Most Americans don’t think much about all this. Many of these actions are done in secrecy, and the American people don’t find out about them until many years later – or we never find out about them at all. Those that we do know about are spun into the most favorable light, to make them seem benign or even noble.

But these actions come at great costs: in the lives of our soldiers; in the ruined lives of the peoples of the victim countries; in trillions of dollars cost to our people and their future generations; in our international reputation; in anti-American hatred leading to terrorism; and, to our democracy itself. For how can a nation claim to believe in the inalienable rights of humankind specified in its founding document, while making a mockery of that belief in the way it treats other peoples?
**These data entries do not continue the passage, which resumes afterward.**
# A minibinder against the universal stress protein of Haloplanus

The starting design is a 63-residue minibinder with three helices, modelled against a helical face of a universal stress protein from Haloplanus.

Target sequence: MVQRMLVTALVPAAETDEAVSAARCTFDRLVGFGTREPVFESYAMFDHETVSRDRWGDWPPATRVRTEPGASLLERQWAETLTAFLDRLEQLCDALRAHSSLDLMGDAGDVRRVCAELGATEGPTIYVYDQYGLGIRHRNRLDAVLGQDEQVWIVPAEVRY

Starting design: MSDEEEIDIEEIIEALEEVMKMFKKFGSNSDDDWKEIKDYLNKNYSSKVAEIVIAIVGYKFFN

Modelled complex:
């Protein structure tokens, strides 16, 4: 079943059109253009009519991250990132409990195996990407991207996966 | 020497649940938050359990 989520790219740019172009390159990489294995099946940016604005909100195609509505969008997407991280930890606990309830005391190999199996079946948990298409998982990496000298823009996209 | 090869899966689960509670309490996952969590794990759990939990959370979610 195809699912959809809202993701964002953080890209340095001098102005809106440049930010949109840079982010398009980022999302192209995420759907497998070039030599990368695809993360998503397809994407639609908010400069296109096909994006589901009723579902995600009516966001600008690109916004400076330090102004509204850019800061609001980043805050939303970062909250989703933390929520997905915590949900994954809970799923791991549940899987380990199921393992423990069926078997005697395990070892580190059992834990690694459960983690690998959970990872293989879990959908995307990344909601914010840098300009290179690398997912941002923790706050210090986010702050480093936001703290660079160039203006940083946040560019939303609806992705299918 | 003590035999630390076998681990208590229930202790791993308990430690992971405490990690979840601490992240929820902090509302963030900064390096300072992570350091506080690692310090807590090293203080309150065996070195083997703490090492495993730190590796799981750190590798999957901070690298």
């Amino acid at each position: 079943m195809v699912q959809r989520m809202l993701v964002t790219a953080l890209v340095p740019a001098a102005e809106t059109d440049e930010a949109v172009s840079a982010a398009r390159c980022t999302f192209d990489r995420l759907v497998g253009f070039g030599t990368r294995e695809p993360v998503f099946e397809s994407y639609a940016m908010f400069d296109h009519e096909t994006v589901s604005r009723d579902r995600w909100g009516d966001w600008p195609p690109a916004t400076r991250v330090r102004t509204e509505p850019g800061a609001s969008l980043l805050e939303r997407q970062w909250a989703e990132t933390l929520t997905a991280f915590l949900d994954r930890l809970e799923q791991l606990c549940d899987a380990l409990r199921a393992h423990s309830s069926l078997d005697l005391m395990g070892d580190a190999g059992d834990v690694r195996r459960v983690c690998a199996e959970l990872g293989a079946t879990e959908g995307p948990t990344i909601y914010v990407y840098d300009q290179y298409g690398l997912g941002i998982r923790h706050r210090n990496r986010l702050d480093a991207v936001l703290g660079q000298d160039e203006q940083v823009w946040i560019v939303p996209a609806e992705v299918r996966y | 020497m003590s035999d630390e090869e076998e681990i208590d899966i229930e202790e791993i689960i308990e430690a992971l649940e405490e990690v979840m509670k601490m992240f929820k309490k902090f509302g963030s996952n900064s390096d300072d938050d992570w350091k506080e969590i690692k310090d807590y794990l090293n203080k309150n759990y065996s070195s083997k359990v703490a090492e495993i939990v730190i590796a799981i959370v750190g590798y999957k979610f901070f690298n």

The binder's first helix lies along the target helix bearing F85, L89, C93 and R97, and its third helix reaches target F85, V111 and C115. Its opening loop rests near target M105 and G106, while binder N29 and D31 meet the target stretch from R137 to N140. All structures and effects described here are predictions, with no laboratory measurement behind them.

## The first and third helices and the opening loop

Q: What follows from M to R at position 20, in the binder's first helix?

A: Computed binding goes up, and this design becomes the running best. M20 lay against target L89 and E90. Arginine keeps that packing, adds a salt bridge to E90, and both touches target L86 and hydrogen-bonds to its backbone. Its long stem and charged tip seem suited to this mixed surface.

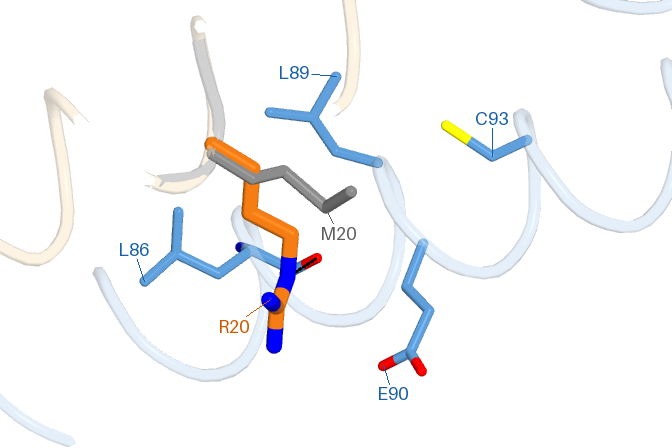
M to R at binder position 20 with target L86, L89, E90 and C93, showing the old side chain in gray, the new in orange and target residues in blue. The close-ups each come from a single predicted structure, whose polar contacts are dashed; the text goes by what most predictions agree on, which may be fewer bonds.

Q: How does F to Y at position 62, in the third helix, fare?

For that reason alone it is worth while to take a brief look at our long history of imperialist actions.


PART III – Consequences

In the Prologue I give a brief account of what I see as some of the worst and tragic consequences of the root causes that I discuss in Part I – to enable the reader to see where this book is heading. When elections of our public officials are for sale to the highest bidder… when our public officials are so addicted to the “campaign contributions” of their wealthiest constituents that they develop a symbiotic relationship with them… when our communications media are owned and controlled by an oligarchy of wealthy elites… when our citizenry lack the ability to differentiate propaganda from reality… when we allow machines provided by private corporations to count our votes using secret electronic software… then we should expect that the consequences will not be pretty or comfortable for the vast majority of our citizens.
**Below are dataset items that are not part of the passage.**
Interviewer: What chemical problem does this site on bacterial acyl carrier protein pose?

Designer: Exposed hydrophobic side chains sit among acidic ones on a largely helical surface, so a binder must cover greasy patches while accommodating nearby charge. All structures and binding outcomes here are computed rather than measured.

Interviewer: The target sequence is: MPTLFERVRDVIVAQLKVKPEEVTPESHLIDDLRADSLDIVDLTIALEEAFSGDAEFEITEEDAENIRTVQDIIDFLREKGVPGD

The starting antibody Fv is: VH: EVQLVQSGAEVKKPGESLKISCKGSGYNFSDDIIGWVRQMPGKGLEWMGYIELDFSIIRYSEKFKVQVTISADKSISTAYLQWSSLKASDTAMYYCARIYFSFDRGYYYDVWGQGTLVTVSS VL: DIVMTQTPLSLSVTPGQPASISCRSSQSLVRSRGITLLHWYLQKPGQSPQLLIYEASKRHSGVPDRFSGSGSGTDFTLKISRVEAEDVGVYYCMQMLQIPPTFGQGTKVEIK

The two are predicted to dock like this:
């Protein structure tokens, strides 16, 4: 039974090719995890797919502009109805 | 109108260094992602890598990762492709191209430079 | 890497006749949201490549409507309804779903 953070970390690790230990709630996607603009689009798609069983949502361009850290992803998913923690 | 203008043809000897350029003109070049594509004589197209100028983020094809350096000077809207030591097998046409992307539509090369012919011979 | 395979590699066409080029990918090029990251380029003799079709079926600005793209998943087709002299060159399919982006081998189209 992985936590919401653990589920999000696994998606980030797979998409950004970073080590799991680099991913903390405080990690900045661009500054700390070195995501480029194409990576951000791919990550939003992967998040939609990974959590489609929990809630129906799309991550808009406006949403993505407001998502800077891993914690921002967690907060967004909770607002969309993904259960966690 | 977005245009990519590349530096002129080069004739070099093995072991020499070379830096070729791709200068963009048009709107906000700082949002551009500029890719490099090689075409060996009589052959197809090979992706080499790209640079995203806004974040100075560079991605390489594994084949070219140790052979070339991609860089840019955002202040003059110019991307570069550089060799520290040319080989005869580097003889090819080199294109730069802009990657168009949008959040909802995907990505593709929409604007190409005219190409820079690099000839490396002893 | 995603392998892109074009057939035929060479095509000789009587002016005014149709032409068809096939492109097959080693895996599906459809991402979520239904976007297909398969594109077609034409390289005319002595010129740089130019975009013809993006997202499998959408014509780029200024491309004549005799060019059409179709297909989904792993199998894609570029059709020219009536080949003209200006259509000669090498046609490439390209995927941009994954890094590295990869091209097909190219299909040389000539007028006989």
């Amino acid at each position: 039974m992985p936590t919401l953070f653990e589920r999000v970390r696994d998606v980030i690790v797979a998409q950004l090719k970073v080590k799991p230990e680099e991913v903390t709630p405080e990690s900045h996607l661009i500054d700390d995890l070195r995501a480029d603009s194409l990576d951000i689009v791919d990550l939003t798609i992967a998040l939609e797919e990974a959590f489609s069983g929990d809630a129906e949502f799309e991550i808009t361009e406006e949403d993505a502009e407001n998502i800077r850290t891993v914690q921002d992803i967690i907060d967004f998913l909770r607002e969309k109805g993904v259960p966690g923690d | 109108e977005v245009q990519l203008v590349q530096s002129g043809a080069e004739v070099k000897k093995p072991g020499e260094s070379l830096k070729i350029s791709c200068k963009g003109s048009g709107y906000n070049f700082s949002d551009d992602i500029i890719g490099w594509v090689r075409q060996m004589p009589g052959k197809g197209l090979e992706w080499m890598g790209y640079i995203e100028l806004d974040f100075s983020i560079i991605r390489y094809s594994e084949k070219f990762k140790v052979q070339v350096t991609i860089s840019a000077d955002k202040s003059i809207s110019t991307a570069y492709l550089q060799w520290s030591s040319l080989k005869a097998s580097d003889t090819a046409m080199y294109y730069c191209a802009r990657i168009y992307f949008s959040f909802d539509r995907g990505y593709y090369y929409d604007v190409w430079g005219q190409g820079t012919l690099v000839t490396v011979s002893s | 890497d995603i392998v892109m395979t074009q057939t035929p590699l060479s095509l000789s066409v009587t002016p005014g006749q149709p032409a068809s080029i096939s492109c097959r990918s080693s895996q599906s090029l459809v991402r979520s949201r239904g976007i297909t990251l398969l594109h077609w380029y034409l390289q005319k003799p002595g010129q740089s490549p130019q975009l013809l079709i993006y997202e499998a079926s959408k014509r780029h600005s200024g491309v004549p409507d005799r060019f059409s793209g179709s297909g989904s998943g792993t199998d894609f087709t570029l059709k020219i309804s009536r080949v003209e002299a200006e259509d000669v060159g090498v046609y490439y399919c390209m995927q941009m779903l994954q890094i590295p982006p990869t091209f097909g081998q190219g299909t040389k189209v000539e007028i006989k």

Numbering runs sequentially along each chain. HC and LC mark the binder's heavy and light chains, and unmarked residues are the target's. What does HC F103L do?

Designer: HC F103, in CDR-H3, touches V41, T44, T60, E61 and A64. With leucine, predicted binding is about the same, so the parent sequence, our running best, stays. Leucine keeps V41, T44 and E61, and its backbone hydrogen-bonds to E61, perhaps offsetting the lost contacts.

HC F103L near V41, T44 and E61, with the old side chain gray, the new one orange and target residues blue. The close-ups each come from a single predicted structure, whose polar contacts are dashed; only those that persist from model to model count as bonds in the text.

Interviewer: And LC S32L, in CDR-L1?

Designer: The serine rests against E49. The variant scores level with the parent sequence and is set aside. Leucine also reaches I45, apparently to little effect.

In Part III, I explore those consequences in much greater detail, in the hope that the reader will agree with me that these are very serious problems, and that they must be successfully addressed if our country is ever to fulfill the promise of its ideals, or even make progress in that direction. When enough Americans recognize our problems as problems, stripped of the gloss and spin put on them by our oligarchy, they will rise up and do something about them. Until then there will be no progress, and we are very likely to head in the direction of all the former empires of our planet, ending in chaos, widespread catastrophe, suffering, and ignominy.